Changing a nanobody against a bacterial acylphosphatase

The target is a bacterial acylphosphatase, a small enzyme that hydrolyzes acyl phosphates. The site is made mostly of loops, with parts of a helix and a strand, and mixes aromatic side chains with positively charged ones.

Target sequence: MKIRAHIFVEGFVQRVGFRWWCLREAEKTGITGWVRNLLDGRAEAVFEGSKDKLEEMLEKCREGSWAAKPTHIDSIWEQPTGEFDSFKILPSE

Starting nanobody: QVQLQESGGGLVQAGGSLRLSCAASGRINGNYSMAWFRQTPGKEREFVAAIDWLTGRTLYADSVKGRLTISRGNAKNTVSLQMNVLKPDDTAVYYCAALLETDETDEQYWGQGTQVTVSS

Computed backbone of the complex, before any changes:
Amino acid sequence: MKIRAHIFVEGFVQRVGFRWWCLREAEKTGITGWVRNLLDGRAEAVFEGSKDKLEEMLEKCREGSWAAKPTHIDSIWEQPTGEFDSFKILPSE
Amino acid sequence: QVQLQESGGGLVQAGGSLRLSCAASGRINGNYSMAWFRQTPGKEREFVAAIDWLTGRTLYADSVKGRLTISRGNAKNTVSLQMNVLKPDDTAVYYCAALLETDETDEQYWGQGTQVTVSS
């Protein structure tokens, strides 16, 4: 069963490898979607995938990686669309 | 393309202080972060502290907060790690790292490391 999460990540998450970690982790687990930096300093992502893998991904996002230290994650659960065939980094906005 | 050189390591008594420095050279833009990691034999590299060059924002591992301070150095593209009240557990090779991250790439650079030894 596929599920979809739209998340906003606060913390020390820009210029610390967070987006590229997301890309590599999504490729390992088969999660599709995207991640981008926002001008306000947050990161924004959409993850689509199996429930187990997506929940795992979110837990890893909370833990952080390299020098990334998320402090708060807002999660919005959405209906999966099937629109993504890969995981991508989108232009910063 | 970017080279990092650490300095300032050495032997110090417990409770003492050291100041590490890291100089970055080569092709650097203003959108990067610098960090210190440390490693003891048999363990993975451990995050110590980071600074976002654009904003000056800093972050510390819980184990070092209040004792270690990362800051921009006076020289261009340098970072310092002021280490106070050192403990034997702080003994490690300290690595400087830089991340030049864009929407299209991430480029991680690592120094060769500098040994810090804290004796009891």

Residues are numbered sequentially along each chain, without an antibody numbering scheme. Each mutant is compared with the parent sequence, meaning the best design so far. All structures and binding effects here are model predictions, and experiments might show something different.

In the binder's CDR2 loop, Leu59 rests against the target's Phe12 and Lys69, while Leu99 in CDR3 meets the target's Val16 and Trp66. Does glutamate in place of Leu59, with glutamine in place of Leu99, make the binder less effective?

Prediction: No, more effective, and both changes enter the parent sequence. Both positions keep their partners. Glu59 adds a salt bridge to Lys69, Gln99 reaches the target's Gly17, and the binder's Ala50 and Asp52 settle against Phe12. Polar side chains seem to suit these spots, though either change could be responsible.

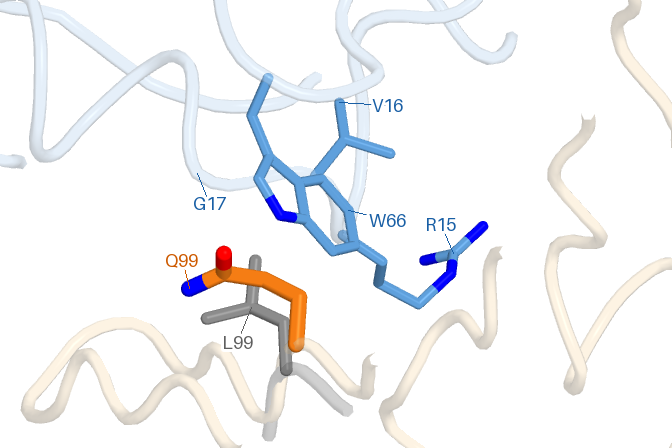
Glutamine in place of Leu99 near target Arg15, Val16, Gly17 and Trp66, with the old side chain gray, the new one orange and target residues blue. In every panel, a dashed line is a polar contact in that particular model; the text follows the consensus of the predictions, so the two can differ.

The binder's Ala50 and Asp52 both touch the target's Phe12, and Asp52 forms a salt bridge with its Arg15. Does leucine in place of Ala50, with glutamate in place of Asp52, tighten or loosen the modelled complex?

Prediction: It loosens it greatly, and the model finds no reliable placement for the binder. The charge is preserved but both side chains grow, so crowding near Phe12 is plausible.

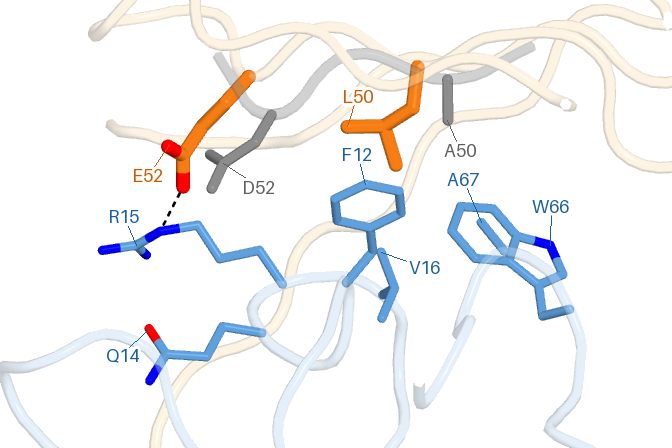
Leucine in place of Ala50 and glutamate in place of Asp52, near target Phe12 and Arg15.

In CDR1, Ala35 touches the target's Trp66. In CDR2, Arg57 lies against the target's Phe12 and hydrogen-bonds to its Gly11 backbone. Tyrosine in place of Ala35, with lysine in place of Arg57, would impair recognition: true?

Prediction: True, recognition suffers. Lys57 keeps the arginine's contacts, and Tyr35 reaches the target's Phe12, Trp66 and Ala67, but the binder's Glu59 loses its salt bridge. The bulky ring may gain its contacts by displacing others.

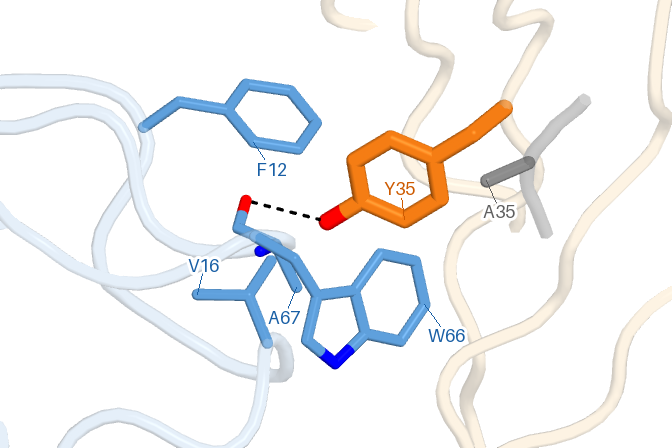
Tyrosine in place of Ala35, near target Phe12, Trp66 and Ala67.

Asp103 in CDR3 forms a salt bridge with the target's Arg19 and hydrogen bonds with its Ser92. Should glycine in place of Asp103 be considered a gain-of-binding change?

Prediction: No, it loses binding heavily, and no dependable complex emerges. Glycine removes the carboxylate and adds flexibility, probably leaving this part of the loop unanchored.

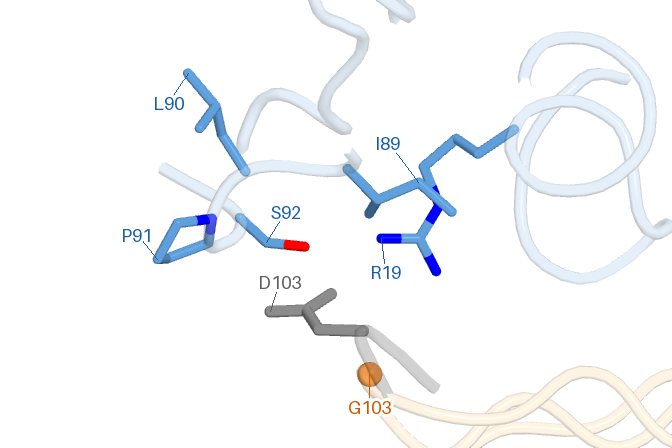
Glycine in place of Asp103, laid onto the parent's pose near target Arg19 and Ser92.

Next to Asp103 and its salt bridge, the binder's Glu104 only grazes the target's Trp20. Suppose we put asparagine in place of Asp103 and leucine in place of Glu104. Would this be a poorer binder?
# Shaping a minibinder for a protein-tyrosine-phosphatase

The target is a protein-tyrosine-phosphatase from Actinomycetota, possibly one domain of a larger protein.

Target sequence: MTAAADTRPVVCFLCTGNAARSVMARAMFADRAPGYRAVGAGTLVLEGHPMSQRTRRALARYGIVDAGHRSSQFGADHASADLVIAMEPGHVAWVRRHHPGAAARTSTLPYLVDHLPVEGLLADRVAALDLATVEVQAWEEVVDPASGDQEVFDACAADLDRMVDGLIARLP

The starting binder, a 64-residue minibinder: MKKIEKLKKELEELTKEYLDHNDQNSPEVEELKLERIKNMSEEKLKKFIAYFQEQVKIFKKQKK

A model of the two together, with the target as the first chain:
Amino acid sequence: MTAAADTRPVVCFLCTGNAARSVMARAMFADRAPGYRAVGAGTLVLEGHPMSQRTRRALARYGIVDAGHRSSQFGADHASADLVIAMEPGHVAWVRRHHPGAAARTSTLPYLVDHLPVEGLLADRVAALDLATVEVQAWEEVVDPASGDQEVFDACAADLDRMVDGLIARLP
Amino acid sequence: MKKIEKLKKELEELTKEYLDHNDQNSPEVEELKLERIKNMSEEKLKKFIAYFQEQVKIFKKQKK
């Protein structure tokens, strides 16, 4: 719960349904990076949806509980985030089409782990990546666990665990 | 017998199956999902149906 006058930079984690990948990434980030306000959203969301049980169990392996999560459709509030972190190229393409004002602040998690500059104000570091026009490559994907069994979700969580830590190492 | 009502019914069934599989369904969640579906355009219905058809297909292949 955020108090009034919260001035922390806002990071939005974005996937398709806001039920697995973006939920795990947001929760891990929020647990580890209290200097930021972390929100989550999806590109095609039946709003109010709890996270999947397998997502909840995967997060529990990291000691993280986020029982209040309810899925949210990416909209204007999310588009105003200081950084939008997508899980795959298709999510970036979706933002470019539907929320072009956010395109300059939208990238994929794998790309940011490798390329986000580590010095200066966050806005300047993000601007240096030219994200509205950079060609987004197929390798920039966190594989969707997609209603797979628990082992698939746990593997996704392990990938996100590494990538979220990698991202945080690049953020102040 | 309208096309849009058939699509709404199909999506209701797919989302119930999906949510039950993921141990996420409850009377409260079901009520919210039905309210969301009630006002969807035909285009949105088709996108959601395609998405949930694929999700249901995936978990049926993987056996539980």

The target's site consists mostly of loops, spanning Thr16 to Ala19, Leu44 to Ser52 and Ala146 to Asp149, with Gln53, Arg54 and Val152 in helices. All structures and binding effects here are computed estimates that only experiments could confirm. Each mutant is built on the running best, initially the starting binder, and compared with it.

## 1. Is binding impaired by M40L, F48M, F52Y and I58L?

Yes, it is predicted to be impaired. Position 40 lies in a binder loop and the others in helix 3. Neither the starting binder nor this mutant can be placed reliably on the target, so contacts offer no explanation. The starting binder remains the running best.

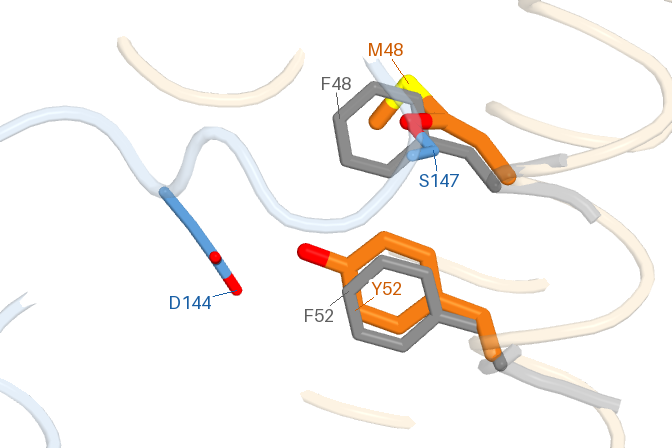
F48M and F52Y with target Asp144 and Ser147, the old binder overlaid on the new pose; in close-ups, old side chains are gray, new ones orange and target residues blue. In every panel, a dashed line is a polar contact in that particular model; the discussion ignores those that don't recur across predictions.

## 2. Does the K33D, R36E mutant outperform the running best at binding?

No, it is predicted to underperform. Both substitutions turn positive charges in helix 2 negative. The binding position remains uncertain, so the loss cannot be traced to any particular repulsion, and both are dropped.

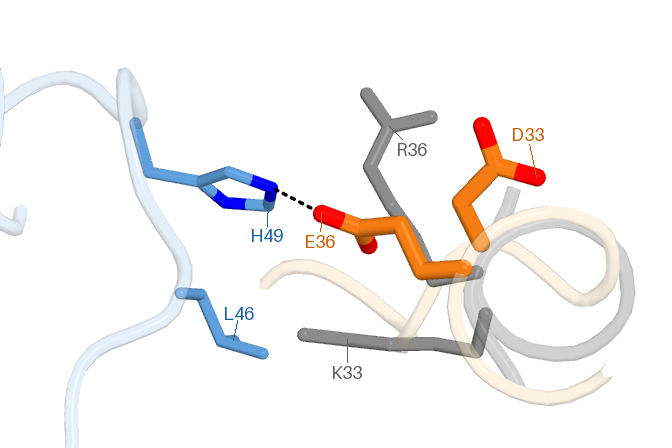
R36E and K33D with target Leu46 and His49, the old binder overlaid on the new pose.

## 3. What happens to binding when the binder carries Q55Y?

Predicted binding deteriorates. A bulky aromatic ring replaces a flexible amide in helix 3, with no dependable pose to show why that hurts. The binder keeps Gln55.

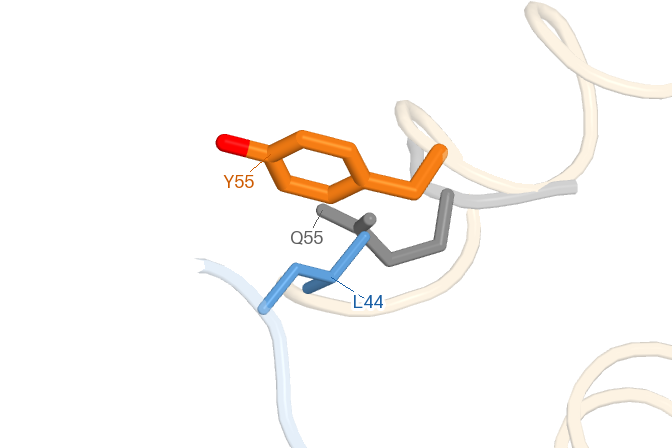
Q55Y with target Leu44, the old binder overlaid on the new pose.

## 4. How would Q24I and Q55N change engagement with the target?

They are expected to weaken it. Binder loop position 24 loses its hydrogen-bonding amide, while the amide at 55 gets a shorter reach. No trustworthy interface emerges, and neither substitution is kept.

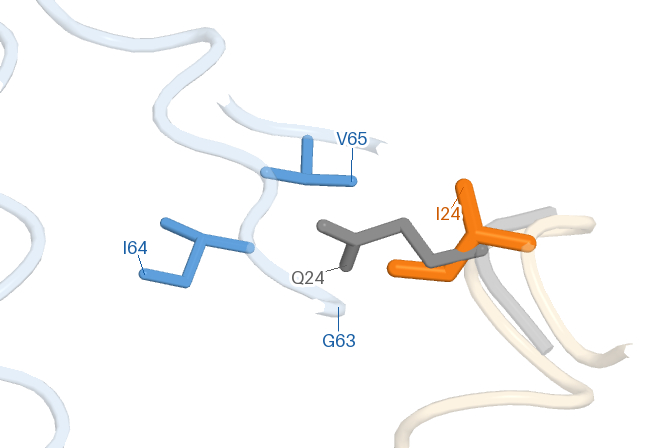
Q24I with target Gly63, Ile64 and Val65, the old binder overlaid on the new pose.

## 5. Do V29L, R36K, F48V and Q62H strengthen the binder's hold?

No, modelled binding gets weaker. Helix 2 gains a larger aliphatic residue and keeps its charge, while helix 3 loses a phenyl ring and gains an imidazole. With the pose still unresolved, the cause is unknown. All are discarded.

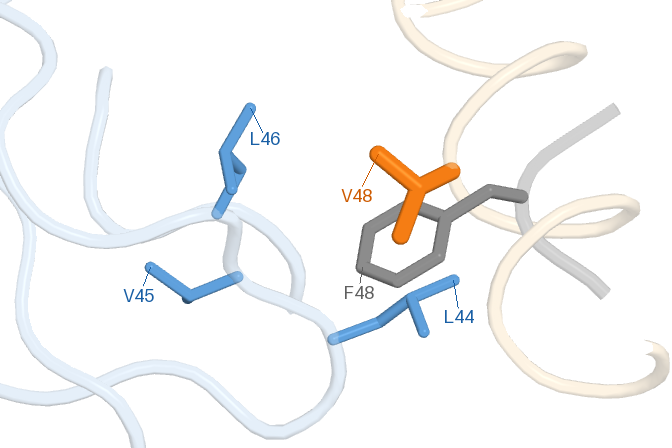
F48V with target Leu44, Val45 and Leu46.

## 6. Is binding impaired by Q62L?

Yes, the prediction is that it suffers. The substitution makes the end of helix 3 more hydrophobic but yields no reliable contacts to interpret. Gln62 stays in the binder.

+-------+

■ WHAT NEEDS TO BE DONE ■
What you return must match the lines above from the one with "## 2. Does the" through the one with "R36E and K33D" exactly, with both ends included and the pictures excluded.

■ RESULT FOR THIS TASK ■
## 2. Does the K33D, R36E mutant outperform the running best at binding?

No, it is predicted to underperform. Both substitutions turn positive charges in helix 2 negative. The binding position remains uncertain, so the loss cannot be traced to any particular repulsion, and both are dropped.

R36E and K33D with target Leu46 and His49, the old binder overlaid on the new pose.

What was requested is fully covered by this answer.